The answer must be one number: how many lines in the records below contain the word "with".
(RECORDS Opens)
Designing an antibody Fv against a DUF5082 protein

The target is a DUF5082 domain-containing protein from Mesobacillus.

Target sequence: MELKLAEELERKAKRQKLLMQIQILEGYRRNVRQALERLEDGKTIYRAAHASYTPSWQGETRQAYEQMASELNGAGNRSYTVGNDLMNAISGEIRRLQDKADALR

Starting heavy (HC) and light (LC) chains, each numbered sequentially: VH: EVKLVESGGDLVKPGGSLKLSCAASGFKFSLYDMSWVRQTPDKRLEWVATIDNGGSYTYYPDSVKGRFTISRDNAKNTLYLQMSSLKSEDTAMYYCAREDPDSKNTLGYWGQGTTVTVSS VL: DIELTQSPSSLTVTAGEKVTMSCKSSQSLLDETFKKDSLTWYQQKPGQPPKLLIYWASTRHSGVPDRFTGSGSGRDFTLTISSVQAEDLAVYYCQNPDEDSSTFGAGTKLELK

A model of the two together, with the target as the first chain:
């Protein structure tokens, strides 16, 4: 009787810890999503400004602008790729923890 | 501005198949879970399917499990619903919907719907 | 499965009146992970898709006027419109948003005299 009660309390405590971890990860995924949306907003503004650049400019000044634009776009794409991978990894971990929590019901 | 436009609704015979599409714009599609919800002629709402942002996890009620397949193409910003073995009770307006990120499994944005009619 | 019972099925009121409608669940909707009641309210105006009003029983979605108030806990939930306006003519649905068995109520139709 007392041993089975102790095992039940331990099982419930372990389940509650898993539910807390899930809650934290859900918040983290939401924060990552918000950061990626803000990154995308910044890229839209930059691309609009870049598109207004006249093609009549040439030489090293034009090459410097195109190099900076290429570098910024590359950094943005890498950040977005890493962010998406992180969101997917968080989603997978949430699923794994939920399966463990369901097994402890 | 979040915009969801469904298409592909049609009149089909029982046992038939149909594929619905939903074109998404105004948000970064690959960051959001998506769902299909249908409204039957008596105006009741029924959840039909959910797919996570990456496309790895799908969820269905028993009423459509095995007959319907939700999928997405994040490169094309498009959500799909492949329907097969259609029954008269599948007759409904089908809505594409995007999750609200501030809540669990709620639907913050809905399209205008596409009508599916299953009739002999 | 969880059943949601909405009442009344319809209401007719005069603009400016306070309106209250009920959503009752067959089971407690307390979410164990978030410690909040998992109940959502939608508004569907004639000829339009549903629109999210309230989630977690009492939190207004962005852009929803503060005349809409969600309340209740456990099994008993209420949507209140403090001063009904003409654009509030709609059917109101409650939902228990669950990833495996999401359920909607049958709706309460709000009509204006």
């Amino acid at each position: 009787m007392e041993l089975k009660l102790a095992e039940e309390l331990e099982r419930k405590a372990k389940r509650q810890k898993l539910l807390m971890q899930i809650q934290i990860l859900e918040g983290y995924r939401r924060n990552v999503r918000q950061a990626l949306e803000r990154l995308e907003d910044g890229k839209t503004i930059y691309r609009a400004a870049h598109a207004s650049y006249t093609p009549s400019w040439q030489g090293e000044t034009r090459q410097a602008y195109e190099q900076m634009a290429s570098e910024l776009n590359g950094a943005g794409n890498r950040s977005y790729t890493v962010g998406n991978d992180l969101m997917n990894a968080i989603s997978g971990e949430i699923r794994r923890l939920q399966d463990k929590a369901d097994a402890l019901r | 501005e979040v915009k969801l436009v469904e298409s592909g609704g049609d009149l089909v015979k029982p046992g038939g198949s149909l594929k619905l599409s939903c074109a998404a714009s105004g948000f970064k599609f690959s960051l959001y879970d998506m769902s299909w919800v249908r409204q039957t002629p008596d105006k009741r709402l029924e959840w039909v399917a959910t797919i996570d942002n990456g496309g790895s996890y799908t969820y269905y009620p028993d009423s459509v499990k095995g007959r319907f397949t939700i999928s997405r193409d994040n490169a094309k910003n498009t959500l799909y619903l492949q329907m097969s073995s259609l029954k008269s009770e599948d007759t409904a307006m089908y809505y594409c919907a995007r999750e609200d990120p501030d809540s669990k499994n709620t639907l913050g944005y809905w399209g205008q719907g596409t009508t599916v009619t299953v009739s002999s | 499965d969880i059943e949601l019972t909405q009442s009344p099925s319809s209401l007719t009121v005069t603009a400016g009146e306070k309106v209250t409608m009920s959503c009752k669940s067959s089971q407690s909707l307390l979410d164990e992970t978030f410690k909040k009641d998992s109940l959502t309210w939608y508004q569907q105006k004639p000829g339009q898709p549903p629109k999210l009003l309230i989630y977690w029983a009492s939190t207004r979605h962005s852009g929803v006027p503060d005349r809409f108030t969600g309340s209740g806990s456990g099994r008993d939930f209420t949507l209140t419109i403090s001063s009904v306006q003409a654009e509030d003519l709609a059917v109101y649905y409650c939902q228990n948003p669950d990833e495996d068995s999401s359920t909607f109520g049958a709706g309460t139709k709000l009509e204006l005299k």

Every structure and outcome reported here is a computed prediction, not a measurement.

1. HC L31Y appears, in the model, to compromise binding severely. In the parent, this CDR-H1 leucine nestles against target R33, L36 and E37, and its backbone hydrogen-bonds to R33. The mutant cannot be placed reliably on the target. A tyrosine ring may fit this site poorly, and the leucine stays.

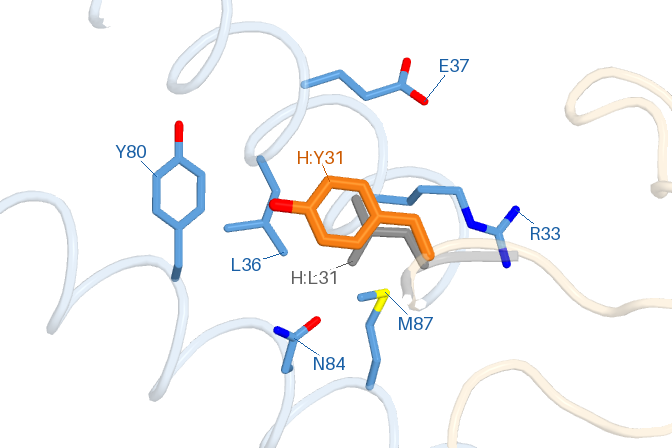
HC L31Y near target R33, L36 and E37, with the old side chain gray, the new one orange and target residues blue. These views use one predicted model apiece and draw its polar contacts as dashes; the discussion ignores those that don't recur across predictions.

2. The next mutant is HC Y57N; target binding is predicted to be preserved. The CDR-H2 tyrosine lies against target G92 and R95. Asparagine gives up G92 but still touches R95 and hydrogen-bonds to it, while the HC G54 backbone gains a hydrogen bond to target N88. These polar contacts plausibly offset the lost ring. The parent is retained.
(RECORDS Closes)
OUTPUT OF THE TASK: 2